The Company assumes various financial obligations and commitments in the normal course of its operations and financing activities. Financial obligations are considered to represent known future cash payments that the Company is required to make under existing contractual arrangements such as debt and lease agreements.
As part of the Company’s interest rate risk management strategy, the Company, from time to time, uses derivative instruments to minimize significant unanticipated earnings fluctuations that may arise from rising variable interest rate costs associated with existing borrowings (Air T Term Note A and Term Note D). To meet these objectives, the Company entered into interest rate swaps with notional amounts consistent with the outstanding debt to provide a fixed rate of 4.56% and 5.09%, respectively, on Term Notes A and D. The swaps mature in January 2028.

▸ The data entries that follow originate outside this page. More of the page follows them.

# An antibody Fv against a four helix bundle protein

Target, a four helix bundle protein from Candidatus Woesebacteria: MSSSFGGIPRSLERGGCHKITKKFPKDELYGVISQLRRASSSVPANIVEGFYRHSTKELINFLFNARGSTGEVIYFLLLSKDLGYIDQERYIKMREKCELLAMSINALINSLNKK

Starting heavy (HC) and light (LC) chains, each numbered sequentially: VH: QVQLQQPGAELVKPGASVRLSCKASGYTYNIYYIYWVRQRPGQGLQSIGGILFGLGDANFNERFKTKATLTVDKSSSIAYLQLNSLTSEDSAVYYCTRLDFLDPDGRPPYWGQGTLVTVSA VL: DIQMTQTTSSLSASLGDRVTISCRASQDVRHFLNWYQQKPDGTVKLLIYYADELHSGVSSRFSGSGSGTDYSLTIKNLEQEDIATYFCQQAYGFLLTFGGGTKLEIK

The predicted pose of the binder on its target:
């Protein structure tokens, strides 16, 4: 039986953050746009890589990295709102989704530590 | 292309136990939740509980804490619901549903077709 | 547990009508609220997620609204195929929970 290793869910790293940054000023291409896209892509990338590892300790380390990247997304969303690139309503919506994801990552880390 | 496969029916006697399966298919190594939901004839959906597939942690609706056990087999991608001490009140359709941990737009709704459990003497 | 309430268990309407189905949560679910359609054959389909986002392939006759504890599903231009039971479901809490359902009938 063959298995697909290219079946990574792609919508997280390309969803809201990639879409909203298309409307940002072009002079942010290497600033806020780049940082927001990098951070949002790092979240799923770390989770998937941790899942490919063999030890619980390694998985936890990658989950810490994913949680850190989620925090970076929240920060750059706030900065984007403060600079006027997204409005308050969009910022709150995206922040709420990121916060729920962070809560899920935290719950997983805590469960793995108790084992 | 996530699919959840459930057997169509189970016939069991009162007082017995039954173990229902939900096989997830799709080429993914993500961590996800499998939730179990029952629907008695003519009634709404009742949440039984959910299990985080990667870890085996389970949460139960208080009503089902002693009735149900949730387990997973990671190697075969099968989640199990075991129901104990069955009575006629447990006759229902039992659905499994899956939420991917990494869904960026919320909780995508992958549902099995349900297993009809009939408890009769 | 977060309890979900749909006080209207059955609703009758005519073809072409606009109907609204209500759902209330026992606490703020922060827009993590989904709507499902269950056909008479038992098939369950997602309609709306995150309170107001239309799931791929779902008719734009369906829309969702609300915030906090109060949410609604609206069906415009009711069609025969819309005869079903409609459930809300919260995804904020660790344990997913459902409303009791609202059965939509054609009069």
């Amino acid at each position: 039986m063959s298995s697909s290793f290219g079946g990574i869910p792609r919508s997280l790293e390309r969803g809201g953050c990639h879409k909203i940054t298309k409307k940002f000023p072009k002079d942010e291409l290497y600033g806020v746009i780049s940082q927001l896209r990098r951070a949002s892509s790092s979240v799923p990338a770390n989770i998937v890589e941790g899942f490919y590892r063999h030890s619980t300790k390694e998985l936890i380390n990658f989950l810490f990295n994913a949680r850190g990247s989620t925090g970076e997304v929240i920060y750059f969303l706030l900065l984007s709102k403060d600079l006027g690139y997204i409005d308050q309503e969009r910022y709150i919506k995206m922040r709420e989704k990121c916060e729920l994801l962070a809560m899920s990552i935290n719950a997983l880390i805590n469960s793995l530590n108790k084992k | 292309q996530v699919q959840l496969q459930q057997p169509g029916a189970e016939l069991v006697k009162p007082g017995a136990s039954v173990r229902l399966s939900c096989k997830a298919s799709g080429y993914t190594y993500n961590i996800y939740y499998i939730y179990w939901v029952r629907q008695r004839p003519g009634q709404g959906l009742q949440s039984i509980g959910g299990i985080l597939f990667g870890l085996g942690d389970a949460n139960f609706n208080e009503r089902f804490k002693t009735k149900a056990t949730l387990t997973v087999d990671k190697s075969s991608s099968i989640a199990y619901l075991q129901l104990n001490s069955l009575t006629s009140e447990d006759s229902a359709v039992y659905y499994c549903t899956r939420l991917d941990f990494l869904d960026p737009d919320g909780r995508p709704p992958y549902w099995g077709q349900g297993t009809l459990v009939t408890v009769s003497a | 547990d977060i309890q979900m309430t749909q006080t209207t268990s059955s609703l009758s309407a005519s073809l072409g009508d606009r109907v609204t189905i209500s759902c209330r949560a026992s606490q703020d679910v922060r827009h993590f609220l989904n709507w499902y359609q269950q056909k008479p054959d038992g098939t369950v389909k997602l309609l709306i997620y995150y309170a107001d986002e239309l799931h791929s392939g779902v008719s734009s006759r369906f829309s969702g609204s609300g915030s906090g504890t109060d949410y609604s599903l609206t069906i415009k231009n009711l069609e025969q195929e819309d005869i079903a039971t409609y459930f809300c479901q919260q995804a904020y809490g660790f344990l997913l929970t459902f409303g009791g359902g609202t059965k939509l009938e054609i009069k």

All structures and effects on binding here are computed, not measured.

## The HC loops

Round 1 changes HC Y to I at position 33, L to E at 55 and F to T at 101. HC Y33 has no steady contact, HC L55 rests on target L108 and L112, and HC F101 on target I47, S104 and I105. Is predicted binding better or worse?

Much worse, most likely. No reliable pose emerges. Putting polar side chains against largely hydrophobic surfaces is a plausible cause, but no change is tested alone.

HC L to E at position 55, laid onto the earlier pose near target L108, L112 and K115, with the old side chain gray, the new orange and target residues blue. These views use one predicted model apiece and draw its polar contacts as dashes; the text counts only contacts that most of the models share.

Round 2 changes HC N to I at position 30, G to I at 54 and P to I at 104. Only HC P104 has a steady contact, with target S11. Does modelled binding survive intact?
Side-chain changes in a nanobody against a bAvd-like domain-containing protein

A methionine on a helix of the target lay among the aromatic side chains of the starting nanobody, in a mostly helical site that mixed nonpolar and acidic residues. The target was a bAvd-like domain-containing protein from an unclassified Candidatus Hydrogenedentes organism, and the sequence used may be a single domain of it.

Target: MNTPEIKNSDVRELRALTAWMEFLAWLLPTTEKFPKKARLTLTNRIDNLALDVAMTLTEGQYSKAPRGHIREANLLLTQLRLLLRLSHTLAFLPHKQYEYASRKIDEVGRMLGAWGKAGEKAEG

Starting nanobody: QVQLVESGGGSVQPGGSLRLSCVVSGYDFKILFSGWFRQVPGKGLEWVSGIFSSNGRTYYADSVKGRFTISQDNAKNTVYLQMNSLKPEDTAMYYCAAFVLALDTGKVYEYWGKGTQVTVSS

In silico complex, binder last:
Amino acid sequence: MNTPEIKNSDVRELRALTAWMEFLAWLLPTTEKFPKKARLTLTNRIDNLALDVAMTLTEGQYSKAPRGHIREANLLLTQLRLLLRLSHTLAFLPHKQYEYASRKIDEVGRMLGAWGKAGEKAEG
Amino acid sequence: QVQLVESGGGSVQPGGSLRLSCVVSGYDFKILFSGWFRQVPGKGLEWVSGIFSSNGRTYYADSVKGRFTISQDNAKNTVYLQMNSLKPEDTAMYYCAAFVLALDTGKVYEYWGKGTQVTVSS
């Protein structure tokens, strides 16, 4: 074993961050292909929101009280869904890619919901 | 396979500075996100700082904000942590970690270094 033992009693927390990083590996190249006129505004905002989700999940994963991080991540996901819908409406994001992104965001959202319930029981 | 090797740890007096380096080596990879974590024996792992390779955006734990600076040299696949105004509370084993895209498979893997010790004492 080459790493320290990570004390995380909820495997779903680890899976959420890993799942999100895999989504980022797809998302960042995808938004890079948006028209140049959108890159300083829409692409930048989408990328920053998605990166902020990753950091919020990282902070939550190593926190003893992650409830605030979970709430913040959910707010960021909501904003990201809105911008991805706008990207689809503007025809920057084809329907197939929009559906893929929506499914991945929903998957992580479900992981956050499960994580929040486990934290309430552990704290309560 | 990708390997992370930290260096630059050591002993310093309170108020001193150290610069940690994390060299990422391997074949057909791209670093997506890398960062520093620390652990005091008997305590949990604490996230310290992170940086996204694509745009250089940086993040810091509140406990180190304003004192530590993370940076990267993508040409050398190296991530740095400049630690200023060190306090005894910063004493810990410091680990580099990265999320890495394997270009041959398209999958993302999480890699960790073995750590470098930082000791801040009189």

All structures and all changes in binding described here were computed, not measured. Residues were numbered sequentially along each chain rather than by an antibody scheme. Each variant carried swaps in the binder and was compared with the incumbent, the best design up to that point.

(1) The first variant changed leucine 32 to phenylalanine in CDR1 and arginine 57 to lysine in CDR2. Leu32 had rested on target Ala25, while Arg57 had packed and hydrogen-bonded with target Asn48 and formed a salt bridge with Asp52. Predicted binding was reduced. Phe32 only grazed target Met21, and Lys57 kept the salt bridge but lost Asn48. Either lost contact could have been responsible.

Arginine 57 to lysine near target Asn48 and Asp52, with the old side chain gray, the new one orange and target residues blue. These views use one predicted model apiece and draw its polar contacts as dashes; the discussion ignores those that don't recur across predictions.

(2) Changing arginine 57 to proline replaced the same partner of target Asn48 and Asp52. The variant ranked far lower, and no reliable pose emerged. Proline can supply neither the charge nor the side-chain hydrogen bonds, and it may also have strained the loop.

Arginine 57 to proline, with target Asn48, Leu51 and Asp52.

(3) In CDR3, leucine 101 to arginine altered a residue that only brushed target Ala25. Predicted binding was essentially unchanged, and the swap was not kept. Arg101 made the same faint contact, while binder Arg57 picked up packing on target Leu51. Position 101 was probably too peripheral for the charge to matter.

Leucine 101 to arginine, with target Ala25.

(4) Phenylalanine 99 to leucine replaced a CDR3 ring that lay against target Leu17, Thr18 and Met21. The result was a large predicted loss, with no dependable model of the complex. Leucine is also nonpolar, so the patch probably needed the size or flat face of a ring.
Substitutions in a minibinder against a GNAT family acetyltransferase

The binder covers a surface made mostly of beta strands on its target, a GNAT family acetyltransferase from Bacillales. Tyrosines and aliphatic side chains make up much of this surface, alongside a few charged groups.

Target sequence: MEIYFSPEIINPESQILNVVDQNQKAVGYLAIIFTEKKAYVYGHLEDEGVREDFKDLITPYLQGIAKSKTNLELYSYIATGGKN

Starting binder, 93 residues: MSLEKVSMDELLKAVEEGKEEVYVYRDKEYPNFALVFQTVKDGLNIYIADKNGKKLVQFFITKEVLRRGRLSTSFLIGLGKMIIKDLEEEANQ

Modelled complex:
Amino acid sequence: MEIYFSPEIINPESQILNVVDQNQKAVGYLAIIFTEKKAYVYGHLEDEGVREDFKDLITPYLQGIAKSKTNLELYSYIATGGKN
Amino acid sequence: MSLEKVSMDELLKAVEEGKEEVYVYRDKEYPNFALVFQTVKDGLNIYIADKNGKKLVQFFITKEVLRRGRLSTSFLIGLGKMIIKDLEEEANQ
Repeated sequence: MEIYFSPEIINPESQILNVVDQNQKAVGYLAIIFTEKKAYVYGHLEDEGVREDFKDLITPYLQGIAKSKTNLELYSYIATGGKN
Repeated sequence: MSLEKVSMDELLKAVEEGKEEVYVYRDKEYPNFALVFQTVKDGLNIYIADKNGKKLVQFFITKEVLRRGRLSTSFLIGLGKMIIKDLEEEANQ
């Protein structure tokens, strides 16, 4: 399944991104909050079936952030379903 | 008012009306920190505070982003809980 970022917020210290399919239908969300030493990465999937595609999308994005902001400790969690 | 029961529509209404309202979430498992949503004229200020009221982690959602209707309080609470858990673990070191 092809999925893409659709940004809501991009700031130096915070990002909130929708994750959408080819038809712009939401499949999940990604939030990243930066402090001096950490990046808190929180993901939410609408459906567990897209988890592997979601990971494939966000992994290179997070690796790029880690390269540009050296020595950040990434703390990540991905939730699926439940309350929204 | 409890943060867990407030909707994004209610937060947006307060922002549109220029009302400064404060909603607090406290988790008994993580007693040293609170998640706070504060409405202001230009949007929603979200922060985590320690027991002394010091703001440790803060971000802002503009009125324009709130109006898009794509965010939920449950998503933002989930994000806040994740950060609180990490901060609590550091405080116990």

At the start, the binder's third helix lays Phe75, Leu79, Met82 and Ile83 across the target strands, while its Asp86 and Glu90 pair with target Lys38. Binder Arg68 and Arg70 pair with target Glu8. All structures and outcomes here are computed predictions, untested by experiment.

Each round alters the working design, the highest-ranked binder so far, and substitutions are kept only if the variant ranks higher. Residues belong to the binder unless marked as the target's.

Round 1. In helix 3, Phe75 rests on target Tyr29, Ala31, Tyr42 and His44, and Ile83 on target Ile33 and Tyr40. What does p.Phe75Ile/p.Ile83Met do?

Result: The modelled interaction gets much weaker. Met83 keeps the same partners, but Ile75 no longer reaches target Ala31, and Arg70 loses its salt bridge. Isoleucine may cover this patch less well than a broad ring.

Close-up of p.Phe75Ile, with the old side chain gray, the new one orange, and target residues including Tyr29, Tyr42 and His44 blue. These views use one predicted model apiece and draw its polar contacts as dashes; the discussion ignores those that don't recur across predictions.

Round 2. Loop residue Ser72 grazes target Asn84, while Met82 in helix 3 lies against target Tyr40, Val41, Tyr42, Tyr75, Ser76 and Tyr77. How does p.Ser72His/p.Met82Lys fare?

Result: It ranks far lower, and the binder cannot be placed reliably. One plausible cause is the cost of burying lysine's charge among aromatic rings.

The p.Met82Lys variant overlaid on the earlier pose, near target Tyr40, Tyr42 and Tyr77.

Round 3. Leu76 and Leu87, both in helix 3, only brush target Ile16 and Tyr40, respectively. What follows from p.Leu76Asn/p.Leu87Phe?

As of August 1, 2018, these swap contracts were designated as cash flow hedging instruments and qualified as effective hedges in accordance with ASC 815-30. The effective portion of changes in the fair value on these instruments is recorded in other comprehensive income and is reclassified into the consolidated statement of income as interest expense in the same period in which the underlying hedge transaction affects earnings. As of September 30, 2019 and March 31, 2019, the fair value of the interest-rate swap contracts was a liability of $570,069 and $227,000, respectively, which is included within other non-current liabilities in the consolidated balance sheets. During the three months ended September 30, 2019, the Company recorded a loss of approximately $88,000, net of tax, in the consolidated statement of comprehensive income (loss) for changes in the fair value of the instruments.